Un hombre, trajeado por raido levitón negro, entró con una estufa. Apartó las coronas, con la familiaridad del que tiene sus derechos, y empezó á soldar los plomos. No había allí quien presenciase aquello conmovido.

— ¡Los hijos! — murmuró el poeta. Aquel muerto no dejaba esa carne de su carne, en que florecen las ternuras de un alma que se ha ido. Él no los tenía tampoco. La escena, en su caso, iba á revestir la misma desnudez de sentimiento.

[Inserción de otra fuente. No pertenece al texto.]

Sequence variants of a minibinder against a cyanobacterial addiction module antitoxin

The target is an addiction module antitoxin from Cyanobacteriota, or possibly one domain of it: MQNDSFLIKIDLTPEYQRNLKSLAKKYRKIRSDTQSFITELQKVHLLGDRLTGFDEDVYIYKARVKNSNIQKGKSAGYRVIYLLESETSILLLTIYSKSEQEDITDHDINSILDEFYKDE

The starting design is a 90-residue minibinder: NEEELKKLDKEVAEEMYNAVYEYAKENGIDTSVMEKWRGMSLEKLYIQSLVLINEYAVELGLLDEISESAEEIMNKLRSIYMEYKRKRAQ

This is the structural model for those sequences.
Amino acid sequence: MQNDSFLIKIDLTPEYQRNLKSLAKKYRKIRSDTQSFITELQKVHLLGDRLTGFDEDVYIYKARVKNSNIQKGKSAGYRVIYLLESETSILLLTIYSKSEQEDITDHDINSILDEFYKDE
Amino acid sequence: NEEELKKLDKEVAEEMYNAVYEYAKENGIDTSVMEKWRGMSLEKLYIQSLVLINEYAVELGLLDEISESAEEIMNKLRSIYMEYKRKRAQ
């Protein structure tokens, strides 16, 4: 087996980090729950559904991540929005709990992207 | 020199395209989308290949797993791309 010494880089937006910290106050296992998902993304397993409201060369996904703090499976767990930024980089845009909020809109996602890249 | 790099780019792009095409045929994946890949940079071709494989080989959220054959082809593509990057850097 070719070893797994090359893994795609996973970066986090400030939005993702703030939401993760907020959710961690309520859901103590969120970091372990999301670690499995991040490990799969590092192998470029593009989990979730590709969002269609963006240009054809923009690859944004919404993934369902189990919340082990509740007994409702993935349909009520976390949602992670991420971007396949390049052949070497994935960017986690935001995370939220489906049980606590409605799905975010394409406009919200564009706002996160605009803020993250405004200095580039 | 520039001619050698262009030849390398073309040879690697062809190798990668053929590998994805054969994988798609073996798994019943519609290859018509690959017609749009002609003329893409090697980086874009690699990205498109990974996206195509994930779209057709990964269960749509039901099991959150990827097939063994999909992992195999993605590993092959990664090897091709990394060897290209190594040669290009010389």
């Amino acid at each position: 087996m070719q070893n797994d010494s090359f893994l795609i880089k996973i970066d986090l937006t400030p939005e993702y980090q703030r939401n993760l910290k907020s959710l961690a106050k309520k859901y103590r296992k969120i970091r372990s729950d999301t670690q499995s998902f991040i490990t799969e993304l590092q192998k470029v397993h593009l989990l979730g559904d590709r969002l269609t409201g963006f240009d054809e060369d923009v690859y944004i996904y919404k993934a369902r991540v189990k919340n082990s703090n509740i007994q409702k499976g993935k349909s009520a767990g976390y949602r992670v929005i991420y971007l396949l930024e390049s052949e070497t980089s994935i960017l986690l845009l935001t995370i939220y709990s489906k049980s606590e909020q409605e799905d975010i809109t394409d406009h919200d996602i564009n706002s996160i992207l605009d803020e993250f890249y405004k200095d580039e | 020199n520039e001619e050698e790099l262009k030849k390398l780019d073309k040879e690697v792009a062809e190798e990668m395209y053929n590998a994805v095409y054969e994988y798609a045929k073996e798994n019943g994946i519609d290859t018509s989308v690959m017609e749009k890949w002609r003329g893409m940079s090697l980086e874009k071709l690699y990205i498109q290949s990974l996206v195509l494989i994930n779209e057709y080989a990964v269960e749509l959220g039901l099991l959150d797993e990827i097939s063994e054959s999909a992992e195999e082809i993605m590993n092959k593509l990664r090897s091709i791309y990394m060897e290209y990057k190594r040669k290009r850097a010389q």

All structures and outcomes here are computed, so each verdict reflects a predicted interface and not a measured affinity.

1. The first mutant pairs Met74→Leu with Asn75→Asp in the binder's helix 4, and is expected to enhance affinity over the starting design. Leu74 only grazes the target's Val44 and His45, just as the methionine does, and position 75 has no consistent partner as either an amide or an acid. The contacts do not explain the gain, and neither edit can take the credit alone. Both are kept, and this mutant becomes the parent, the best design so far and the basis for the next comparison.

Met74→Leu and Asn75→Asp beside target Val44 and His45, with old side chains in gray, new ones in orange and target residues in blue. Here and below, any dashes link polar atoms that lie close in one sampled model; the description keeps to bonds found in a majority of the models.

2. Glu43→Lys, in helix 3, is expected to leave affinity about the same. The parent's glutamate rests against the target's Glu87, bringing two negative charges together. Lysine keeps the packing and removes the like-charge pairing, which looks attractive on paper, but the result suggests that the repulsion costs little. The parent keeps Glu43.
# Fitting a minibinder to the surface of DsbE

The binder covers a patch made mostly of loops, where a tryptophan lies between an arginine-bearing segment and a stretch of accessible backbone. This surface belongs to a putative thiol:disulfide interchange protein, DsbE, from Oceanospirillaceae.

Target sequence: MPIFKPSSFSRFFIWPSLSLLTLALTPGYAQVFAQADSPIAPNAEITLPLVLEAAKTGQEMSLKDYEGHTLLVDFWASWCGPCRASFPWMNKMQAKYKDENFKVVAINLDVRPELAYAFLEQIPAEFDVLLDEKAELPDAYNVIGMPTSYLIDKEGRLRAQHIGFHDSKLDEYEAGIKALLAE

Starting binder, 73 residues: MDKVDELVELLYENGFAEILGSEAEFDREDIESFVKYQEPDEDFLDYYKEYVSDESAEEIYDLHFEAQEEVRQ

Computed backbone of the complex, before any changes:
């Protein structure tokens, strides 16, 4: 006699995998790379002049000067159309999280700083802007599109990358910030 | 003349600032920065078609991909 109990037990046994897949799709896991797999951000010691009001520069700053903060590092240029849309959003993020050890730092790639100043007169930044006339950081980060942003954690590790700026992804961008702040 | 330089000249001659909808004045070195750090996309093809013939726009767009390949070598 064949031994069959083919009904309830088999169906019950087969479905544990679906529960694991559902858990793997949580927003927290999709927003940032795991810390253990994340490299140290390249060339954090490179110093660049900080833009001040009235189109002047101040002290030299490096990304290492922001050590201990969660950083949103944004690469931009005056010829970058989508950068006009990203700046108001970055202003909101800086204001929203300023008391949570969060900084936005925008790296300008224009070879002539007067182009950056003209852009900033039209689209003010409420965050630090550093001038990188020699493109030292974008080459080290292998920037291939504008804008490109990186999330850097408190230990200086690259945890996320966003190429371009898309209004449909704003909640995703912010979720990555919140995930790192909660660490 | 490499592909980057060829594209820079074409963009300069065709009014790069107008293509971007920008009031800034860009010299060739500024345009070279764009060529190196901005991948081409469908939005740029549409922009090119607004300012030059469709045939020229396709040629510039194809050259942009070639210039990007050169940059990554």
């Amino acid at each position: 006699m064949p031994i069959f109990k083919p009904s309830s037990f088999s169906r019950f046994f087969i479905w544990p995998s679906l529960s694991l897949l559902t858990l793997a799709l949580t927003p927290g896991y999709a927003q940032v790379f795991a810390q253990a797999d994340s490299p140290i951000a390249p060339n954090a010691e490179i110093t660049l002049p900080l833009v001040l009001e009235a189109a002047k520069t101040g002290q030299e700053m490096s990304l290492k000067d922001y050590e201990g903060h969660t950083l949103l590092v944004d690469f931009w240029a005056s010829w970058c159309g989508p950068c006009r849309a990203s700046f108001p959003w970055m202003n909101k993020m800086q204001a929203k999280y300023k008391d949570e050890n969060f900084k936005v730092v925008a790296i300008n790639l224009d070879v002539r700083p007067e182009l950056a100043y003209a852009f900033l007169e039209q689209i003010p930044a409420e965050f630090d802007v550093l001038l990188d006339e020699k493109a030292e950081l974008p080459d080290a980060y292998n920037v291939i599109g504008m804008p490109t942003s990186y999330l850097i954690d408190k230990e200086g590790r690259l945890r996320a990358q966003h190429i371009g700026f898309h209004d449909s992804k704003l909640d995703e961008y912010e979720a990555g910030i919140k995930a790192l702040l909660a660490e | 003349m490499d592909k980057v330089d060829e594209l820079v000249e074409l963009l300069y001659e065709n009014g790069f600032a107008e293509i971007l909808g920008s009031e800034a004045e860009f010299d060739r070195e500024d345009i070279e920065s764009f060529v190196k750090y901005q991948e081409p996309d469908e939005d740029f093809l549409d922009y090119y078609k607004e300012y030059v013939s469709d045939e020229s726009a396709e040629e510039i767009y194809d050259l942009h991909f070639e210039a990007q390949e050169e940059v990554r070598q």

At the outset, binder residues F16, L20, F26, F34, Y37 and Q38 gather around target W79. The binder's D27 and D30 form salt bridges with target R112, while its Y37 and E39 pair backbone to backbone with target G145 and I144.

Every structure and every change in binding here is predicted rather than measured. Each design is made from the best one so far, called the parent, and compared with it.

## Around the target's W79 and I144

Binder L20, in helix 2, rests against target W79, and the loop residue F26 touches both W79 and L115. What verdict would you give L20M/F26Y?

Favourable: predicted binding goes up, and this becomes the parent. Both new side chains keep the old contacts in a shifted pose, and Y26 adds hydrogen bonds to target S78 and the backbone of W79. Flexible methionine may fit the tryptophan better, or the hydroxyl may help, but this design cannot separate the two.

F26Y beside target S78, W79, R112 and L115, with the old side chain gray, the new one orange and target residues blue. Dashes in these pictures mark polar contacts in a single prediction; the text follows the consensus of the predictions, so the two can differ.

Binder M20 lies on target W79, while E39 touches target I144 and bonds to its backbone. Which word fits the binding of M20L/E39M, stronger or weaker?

Y con pesar dilacerante, pensó en esos otros hijos intelectuales que él no podía crear: los predilectos de mujeres que aun no han nacido; los amados de artistas venideros que los ilustran con mimo; los que siguen soñando mientras se duerme sin sueños; los evocadores perennes de una silueta desvanecida.

Dejó su asiento y se apoyó en el marco de la ventana. La brisa del jardín, con jazmines nuevos, bañó su frente, y una vaga relación de ese perfume con el de las coronas marchitas, le hizo volver el rostro.

El soldador, como quien pone la firma á un cuadro, quemaba satisfecho, por última vez el plomo. Varias mujeres penetraban con un clérigo, luego se hincaban á los pies del Crucifijo.